核心概念
Geom-DeepONet combines SDF and SIREN to predict field solutions on variable 3D shapes efficiently.
要約
The article introduces Geom-DeepONet, a novel deep operator network variant that encodes parameterized 3D geometries and predicts full-field solutions. It leverages SDF and SIREN for spatial geometric awareness, outperforming PointNet and vanilla DeepONet in accuracy and efficiency. The model's generalizability to dissimilar shapes is highlighted, showcasing superior performance in design similarity-based data splits.
Introduction:
Modern engineering relies on computational models.

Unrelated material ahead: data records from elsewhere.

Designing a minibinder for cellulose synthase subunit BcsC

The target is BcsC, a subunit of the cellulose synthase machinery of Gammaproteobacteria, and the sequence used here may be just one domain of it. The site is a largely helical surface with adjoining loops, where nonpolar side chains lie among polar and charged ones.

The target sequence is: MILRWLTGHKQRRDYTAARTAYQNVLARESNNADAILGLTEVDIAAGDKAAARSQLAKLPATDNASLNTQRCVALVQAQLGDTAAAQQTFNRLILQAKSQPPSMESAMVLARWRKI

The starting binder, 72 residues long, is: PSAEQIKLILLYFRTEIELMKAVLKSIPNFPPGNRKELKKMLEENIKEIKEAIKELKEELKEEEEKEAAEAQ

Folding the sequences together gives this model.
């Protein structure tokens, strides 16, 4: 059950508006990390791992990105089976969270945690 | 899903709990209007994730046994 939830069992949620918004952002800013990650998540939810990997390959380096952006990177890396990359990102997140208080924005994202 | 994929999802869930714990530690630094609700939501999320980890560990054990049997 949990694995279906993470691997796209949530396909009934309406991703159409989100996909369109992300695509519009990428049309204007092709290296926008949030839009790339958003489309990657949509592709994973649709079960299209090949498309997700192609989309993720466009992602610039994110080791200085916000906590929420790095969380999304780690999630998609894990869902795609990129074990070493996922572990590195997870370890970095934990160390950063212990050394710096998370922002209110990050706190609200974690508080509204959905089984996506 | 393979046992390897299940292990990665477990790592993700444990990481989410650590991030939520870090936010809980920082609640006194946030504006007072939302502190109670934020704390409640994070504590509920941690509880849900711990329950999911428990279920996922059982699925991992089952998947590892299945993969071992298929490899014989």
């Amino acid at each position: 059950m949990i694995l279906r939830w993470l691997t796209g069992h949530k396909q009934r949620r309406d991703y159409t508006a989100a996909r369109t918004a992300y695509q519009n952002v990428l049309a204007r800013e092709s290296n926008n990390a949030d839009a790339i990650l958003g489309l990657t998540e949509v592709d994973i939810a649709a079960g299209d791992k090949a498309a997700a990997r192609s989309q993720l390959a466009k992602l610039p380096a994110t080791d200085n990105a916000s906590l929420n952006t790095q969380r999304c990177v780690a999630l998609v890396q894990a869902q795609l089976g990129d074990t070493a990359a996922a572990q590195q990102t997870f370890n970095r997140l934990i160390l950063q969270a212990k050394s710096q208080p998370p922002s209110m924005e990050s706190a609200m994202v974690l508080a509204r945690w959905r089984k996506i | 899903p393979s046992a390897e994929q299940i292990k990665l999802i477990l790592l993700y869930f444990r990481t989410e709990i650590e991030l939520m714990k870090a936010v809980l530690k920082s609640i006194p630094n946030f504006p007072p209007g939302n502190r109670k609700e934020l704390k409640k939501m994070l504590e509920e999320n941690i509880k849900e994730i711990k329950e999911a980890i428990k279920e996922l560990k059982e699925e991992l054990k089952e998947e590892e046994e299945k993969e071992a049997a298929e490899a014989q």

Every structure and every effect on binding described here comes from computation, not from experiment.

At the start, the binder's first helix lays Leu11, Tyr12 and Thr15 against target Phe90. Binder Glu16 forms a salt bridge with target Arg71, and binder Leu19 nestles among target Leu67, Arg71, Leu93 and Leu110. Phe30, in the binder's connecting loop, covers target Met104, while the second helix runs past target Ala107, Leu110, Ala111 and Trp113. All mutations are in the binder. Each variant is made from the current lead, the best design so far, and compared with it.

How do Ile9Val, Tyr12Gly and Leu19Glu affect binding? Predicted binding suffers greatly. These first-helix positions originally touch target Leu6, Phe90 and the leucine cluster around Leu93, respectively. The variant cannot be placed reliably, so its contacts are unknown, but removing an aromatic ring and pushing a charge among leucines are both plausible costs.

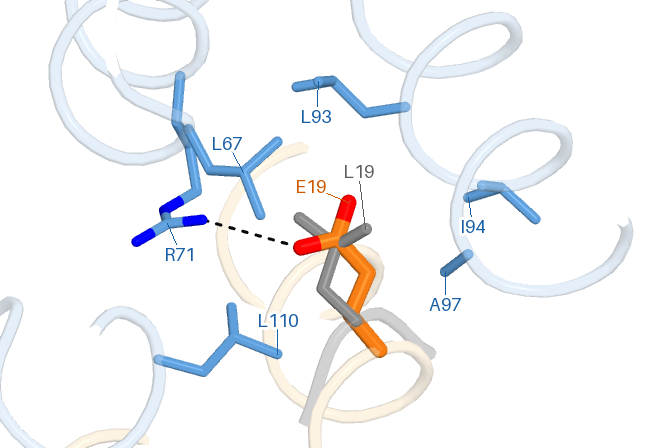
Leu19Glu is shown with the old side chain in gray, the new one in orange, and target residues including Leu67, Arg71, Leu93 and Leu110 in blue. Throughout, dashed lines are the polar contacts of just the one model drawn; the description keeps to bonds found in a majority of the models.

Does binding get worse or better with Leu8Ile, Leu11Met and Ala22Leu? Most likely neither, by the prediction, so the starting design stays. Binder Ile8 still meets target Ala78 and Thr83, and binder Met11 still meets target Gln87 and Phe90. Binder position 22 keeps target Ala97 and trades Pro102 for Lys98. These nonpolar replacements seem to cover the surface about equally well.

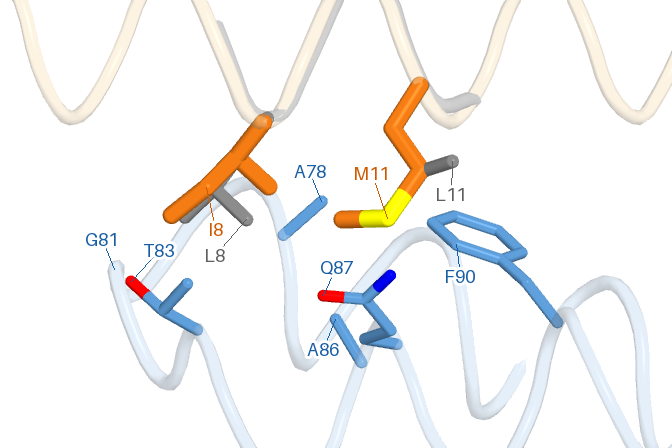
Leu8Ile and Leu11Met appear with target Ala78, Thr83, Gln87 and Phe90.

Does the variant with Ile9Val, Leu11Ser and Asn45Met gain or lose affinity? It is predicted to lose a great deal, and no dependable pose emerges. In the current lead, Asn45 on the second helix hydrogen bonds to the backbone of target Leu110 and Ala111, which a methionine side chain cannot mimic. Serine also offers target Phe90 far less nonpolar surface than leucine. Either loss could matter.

Neural networks offer efficient design insights.
Challenges with varying 3D geometries in simulations.
Methods:
Comparison of PointNet, vanilla DeepONet, and Geom-DeepONet.
Results and Discussion:
Geom-DeepONet excels in accuracy and efficiency.

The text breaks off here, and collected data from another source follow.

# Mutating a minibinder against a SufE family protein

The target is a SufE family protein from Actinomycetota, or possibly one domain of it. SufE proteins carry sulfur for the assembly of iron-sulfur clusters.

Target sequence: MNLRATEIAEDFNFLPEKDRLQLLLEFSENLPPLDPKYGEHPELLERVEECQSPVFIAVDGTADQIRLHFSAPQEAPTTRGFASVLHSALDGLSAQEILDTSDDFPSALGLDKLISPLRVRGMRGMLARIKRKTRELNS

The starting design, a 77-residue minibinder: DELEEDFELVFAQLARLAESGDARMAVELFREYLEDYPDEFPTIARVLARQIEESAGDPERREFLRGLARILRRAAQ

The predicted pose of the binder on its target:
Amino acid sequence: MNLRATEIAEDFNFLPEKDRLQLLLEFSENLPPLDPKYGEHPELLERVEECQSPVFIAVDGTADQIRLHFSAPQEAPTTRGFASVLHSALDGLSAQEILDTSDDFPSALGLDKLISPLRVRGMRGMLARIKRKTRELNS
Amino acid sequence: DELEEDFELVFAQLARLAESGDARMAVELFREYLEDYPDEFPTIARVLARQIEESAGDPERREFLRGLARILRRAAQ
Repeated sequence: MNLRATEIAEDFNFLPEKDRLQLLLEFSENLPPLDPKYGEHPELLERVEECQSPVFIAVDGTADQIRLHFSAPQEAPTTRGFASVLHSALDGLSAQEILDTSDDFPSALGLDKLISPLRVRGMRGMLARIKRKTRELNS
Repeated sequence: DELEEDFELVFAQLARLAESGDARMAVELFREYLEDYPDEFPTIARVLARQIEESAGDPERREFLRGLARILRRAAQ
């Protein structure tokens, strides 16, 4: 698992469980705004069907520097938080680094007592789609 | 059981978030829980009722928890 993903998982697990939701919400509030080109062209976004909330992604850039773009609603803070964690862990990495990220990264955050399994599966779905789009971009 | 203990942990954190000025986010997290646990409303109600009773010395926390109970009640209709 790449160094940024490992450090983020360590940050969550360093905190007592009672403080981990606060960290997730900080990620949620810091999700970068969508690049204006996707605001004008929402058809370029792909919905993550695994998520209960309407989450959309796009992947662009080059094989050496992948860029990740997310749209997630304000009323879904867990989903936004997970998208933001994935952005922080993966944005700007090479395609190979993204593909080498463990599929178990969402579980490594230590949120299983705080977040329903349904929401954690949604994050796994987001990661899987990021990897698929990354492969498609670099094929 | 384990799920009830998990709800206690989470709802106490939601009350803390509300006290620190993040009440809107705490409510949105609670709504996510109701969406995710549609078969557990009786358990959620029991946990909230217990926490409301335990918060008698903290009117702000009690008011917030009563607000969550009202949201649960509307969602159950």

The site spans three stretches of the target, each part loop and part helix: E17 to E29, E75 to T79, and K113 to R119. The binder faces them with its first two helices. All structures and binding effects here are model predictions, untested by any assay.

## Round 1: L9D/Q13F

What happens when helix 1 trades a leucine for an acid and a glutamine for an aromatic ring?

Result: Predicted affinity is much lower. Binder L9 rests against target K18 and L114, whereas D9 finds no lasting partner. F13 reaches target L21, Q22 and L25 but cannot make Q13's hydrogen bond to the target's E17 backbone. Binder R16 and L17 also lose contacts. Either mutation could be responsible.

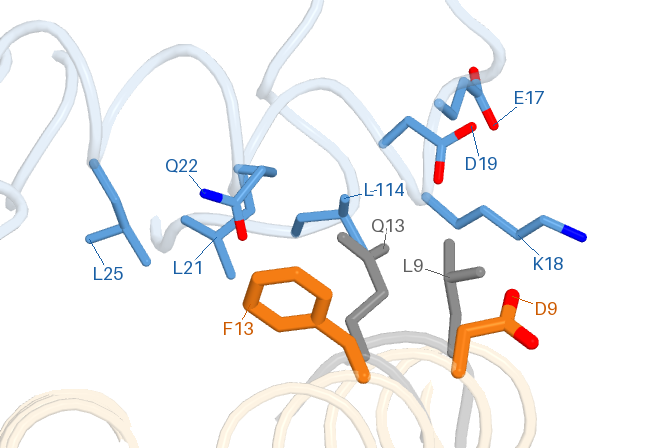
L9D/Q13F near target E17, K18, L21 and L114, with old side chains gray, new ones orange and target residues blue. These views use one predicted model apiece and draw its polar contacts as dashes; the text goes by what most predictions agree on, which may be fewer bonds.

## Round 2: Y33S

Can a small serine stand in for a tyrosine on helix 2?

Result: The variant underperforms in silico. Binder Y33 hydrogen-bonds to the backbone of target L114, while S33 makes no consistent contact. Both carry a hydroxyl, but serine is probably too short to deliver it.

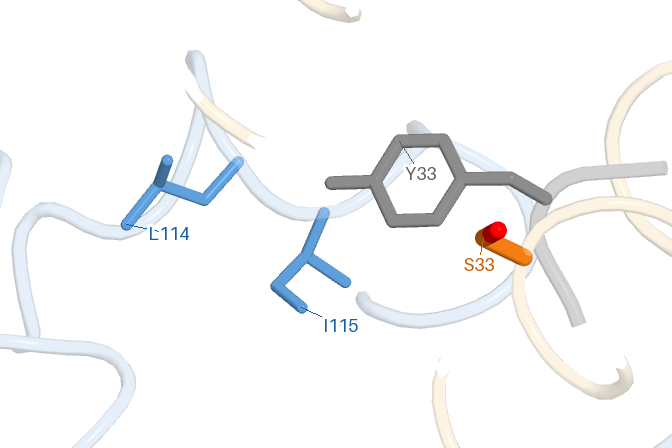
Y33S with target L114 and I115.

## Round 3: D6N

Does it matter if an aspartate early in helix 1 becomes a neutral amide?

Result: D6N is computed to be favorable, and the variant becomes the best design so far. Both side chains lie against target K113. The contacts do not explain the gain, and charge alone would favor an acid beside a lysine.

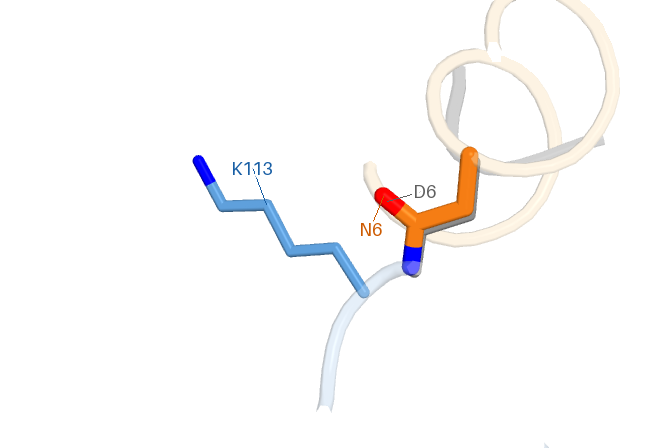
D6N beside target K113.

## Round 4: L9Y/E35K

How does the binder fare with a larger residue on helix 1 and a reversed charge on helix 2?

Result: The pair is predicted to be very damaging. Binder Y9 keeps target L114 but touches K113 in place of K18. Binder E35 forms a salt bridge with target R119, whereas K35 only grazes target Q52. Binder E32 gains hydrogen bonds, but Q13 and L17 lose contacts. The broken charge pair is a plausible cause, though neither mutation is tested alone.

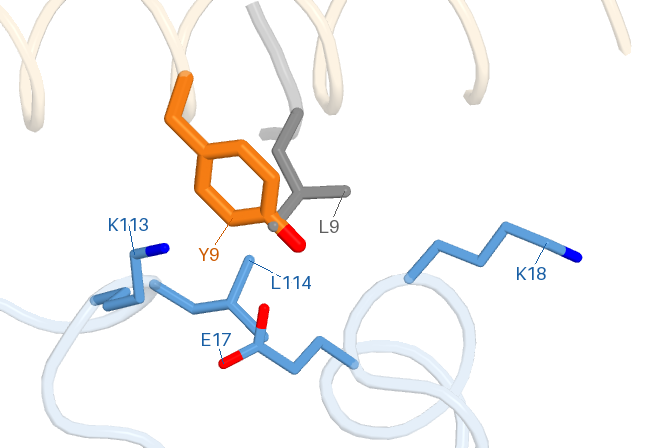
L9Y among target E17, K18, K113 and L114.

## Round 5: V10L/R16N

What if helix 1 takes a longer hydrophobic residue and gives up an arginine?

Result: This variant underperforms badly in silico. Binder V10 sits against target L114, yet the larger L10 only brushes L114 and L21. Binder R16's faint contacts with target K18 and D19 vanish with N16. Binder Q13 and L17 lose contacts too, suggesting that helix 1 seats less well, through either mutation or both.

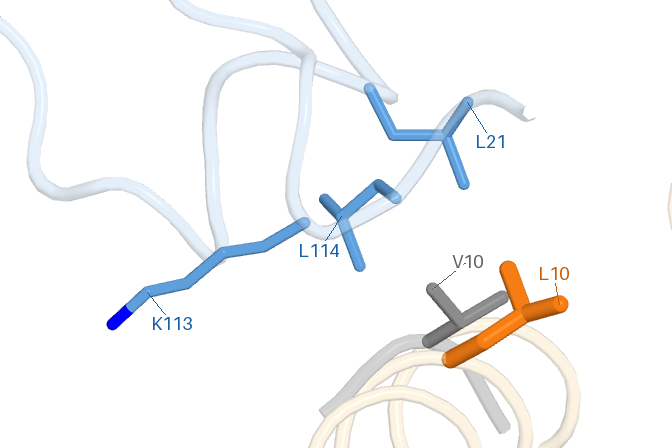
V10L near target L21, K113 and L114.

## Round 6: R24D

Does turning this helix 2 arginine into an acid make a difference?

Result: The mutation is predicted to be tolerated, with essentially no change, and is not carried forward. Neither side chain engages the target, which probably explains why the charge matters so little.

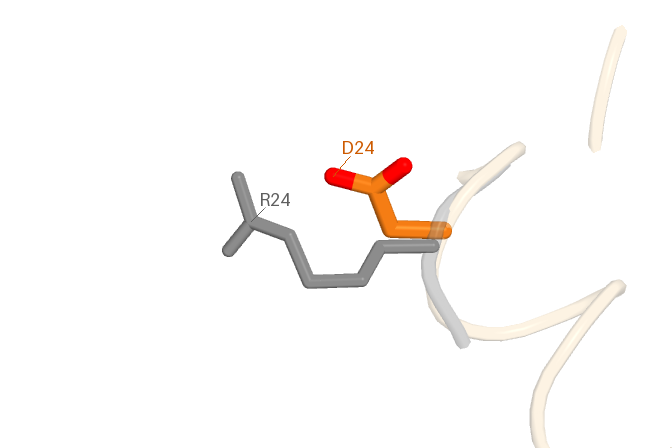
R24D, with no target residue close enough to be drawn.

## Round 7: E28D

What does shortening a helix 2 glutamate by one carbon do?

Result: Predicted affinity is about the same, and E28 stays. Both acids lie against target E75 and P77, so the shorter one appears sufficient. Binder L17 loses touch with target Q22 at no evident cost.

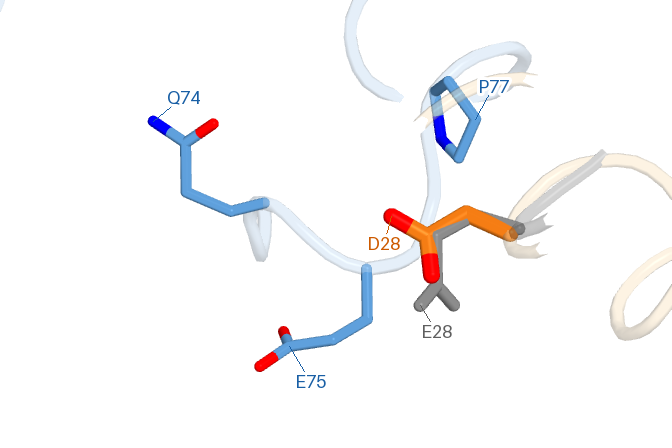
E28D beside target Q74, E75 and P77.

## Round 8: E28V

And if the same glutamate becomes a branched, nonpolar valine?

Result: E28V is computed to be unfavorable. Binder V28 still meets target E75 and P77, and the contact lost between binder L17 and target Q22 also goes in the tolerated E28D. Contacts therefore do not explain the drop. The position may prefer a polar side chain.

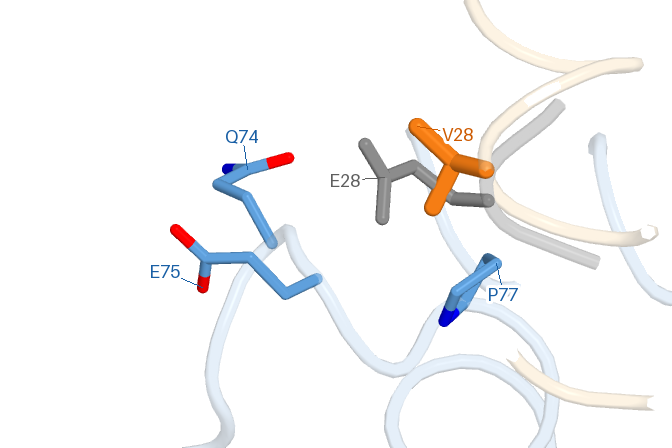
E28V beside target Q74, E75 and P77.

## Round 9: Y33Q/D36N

Generalizability tested with similarity-based data splits.
Extension to vector predictions:
Cuboid dataset used for von Mises stress and displacement vector predictions.
Effect of Geom-DeepONet model size:
Investigating the impact of increasing trainable parameters.
統計
結果は、我々のアーキテクチャがPointNetおよびバニラDeepONetを凌駕し、精度と効率性で優れていることを示しています。
引用
"Nevertheless, few available NNs can handle solution prediction on varying 3D shapes."
"Our architecture trains fast with a small memory footprint and yields the most accurate results among the three."